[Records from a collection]

▬▬▬

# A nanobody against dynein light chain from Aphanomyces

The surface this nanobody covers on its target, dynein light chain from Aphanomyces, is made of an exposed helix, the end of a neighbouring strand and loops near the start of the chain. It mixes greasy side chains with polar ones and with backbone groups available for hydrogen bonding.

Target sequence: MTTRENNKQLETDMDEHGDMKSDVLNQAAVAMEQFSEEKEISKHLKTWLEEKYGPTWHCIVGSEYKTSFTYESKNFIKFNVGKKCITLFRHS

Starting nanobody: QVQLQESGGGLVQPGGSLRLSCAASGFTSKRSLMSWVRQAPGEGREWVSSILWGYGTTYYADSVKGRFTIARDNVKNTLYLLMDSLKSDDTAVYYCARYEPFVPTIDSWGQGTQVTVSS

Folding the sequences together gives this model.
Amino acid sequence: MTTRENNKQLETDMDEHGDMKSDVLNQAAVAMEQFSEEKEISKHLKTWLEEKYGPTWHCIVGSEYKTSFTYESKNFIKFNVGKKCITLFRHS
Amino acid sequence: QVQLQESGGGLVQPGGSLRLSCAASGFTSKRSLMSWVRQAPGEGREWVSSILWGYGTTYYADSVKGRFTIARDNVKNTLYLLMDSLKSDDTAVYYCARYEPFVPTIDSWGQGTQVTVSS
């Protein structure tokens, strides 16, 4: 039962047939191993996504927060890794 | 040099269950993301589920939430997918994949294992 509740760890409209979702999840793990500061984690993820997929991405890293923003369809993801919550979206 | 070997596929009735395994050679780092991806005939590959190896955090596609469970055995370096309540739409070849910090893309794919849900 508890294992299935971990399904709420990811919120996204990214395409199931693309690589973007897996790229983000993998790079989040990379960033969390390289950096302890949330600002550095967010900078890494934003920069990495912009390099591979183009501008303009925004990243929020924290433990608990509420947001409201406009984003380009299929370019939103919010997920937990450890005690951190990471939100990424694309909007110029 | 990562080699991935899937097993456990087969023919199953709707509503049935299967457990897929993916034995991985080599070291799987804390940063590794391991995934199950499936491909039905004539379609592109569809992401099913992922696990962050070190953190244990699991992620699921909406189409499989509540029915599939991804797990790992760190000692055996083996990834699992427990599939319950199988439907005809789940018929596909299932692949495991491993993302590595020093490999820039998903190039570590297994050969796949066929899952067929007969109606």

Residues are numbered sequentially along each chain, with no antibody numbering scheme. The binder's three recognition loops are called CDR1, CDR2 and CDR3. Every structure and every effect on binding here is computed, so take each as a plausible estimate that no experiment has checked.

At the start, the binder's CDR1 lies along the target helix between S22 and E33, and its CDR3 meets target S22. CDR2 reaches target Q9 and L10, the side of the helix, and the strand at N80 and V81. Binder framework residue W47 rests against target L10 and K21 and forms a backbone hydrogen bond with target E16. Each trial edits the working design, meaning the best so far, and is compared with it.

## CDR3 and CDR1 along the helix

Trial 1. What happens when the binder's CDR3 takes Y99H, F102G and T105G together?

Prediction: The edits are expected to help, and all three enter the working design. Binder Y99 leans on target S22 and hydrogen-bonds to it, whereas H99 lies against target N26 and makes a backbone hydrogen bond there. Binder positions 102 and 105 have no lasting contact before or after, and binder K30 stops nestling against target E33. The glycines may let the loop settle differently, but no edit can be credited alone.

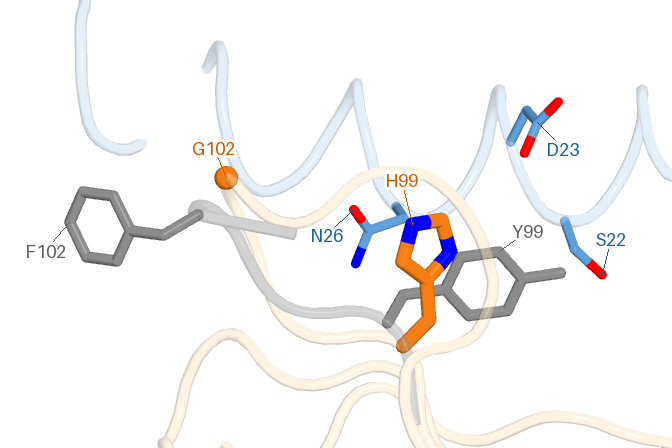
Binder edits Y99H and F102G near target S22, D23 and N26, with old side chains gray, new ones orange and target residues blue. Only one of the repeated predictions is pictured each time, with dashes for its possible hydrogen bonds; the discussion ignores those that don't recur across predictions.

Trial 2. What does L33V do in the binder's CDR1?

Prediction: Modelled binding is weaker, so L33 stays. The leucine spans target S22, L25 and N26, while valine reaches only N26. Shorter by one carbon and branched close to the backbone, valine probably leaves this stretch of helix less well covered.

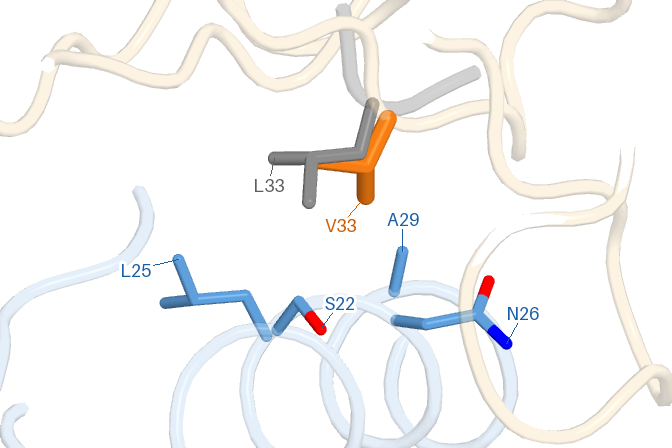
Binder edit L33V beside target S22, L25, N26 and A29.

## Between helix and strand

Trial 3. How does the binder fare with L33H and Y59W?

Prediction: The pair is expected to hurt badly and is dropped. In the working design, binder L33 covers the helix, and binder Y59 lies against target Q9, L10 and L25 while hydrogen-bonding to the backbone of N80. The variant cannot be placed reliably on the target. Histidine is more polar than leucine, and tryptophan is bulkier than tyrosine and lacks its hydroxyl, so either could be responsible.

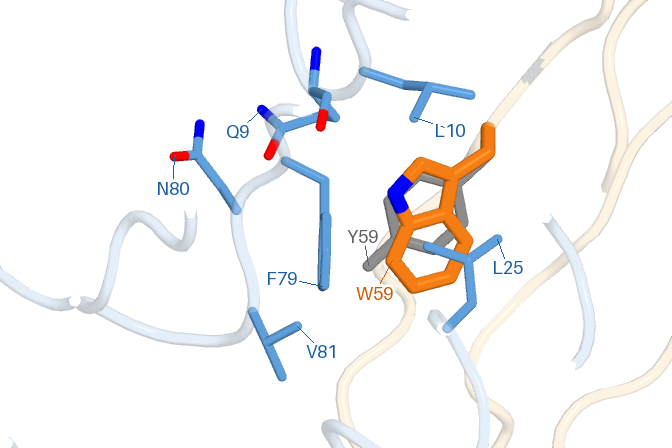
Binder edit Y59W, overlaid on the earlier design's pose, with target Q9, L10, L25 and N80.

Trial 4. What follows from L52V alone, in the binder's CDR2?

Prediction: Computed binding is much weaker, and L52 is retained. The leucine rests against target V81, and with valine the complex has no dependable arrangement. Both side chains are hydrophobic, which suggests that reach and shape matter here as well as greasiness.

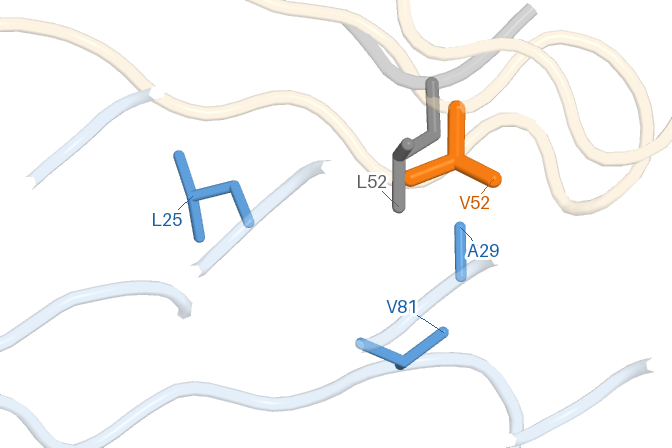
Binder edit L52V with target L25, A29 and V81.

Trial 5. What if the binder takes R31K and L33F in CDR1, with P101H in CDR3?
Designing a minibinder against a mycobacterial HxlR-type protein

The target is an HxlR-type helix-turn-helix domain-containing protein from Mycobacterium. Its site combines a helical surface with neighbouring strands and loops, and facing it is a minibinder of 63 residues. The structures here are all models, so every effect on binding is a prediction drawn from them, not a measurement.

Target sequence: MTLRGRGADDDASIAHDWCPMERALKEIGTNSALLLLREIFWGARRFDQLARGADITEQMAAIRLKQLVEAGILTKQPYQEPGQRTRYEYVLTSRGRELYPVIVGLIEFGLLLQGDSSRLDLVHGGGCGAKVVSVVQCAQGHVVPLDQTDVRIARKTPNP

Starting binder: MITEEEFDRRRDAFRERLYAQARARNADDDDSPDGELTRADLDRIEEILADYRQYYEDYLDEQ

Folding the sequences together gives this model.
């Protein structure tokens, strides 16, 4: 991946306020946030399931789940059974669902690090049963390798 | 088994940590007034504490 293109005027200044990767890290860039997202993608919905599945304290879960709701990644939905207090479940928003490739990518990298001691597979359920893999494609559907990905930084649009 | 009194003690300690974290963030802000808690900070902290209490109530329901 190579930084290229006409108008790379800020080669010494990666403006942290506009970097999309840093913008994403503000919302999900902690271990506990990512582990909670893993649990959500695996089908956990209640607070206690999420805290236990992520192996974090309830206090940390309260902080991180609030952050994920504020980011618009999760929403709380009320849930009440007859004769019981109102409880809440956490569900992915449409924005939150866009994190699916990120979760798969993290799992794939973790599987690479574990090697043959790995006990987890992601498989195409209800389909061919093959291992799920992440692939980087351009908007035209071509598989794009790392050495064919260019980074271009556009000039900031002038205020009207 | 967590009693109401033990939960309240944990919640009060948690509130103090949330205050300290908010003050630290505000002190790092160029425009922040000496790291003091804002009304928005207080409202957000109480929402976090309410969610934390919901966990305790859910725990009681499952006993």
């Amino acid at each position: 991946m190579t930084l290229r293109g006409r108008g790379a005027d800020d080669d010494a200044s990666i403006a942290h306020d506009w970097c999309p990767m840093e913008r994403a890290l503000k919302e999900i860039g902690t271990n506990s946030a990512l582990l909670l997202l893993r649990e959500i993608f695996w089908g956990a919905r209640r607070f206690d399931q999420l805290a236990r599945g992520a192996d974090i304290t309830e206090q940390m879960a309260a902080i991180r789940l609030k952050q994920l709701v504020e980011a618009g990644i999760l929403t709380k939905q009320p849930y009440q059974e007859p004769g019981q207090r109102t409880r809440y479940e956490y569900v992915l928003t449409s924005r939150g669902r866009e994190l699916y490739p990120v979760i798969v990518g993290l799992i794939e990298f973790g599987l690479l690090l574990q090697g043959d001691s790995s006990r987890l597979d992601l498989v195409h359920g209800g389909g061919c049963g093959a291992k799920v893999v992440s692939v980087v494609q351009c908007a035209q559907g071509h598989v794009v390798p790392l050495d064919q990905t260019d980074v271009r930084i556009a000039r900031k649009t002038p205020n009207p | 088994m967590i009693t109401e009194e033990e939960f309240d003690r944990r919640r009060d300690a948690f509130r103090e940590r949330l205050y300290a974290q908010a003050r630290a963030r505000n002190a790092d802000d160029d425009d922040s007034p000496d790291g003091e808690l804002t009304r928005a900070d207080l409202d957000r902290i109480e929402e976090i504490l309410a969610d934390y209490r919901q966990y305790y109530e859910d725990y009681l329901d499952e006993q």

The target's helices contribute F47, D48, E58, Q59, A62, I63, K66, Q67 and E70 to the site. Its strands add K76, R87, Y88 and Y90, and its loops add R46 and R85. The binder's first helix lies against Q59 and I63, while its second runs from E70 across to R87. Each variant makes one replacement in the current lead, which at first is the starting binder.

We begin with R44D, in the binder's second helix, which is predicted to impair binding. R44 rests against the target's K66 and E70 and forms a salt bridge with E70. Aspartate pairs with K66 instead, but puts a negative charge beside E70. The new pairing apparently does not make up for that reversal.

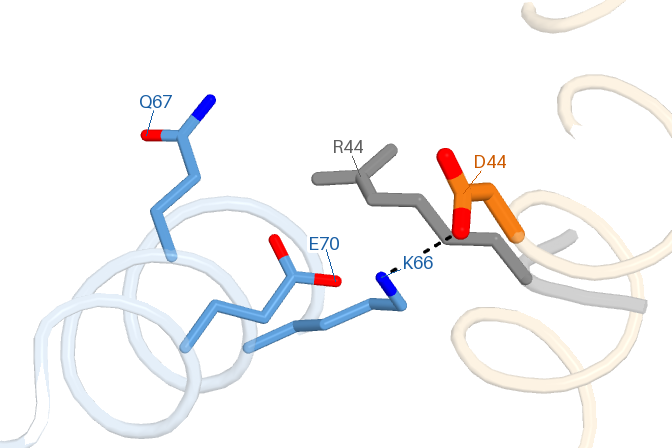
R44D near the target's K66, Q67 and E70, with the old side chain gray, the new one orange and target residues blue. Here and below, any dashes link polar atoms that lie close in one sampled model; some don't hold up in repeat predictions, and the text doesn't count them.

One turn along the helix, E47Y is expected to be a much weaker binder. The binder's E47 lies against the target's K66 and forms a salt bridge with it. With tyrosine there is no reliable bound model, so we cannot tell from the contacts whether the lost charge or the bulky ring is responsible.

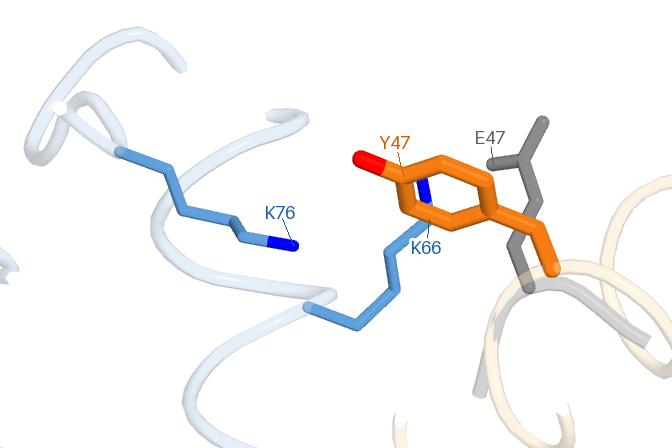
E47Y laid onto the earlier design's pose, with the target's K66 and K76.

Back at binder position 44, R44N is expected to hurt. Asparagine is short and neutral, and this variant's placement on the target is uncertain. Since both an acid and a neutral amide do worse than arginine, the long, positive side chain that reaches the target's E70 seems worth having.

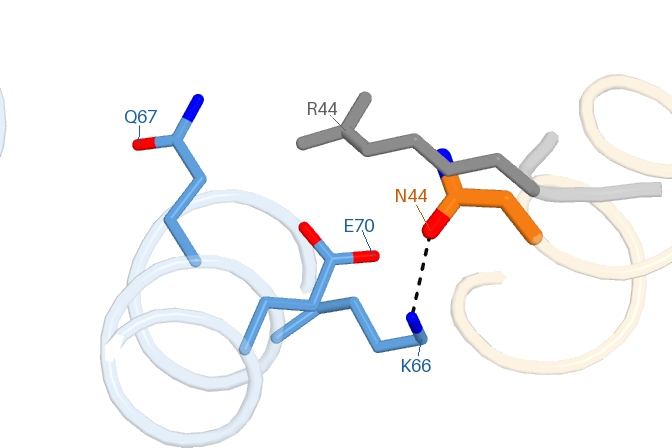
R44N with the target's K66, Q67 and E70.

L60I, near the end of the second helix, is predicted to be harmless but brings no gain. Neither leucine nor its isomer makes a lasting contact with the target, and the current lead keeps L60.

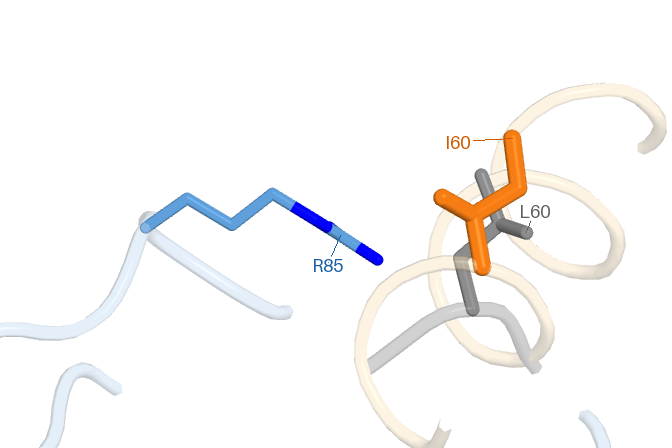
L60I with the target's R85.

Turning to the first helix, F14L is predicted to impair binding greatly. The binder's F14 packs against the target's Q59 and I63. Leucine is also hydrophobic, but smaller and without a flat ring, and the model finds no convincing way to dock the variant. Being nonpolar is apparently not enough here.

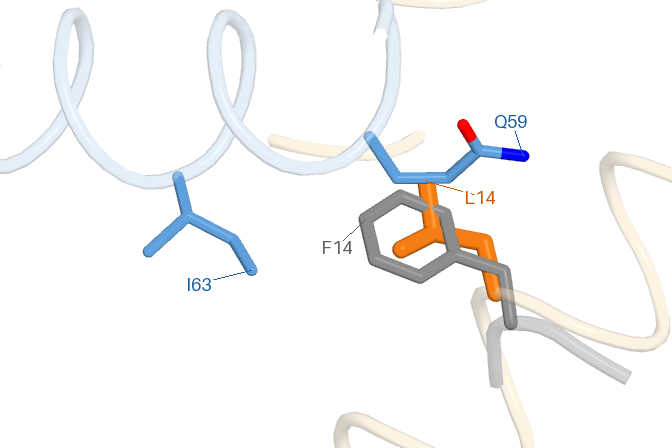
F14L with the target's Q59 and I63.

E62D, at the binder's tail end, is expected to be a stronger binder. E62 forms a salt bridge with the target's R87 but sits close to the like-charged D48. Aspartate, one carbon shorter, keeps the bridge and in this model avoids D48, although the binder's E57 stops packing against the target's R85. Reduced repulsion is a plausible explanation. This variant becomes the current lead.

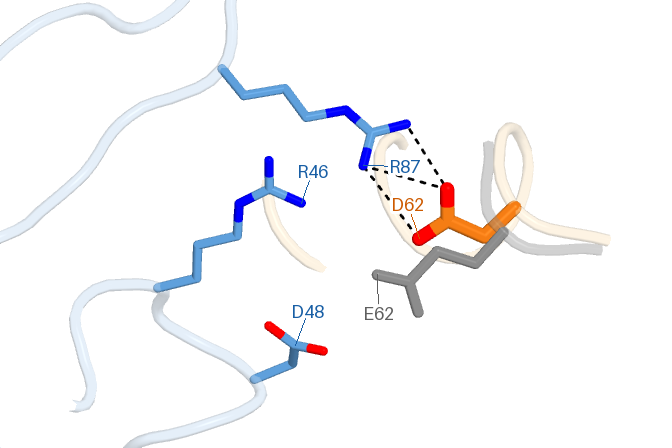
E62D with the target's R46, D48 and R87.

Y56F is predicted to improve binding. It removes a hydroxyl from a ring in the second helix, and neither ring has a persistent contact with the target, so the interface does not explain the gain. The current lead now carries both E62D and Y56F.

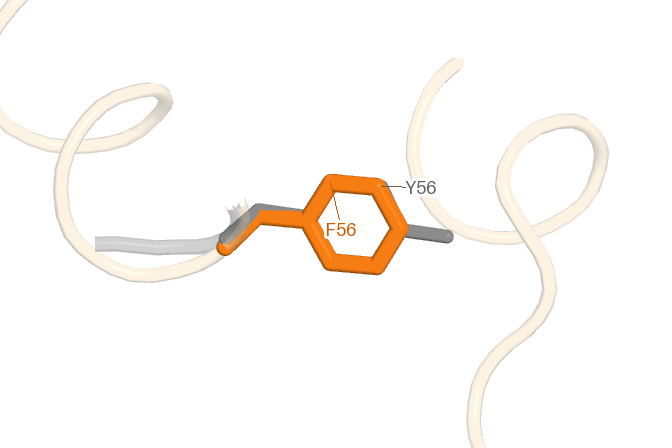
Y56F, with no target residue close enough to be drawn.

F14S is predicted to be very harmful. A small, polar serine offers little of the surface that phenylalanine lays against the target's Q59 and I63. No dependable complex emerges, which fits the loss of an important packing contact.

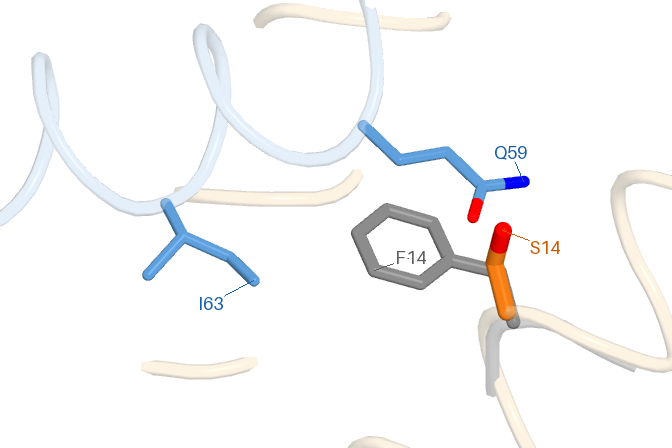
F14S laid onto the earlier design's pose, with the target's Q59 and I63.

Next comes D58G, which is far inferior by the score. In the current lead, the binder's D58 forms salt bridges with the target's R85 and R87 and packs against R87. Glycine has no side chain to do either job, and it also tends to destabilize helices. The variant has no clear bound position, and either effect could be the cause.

▬▬▬

Pictures aside, return exactly the lines from the data above, starting at the line that has "Prediction: Modelled binding" and ending at the line that has "Designing a minibinder", both included.

Answer to the problem —
Prediction: Modelled binding is weaker, so L33 stays. The leucine spans target S22, L25 and N26, while valine reaches only N26. Shorter by one carbon and branched close to the backbone, valine probably leaves this stretch of helix less well covered.

Binder edit L33V beside target S22, L25, N26 and A29.

## Between helix and strand

Trial 3. How does the binder fare with L33H and Y59W?

Prediction: The pair is expected to hurt badly and is dropped. In the working design, binder L33 covers the helix, and binder Y59 lies against target Q9, L10 and L25 while hydrogen-bonding to the backbone of N80. The variant cannot be placed reliably on the target. Histidine is more polar than leucine, and tryptophan is bulkier than tyrosine and lacks its hydroxyl, so either could be responsible.

Binder edit Y59W, overlaid on the earlier design's pose, with target Q9, L10, L25 and N80.

Trial 4. What follows from L52V alone, in the binder's CDR2?

Prediction: Computed binding is much weaker, and L52 is retained. The leucine rests against target V81, and with valine the complex has no dependable arrangement. Both side chains are hydrophobic, which suggests that reach and shape matter here as well as greasiness.

Binder edit L52V with target L25, A29 and V81.

Trial 5. What if the binder takes R31K and L33F in CDR1, with P101H in CDR3?
Designing a minibinder against a mycobacterial HxlR-type protein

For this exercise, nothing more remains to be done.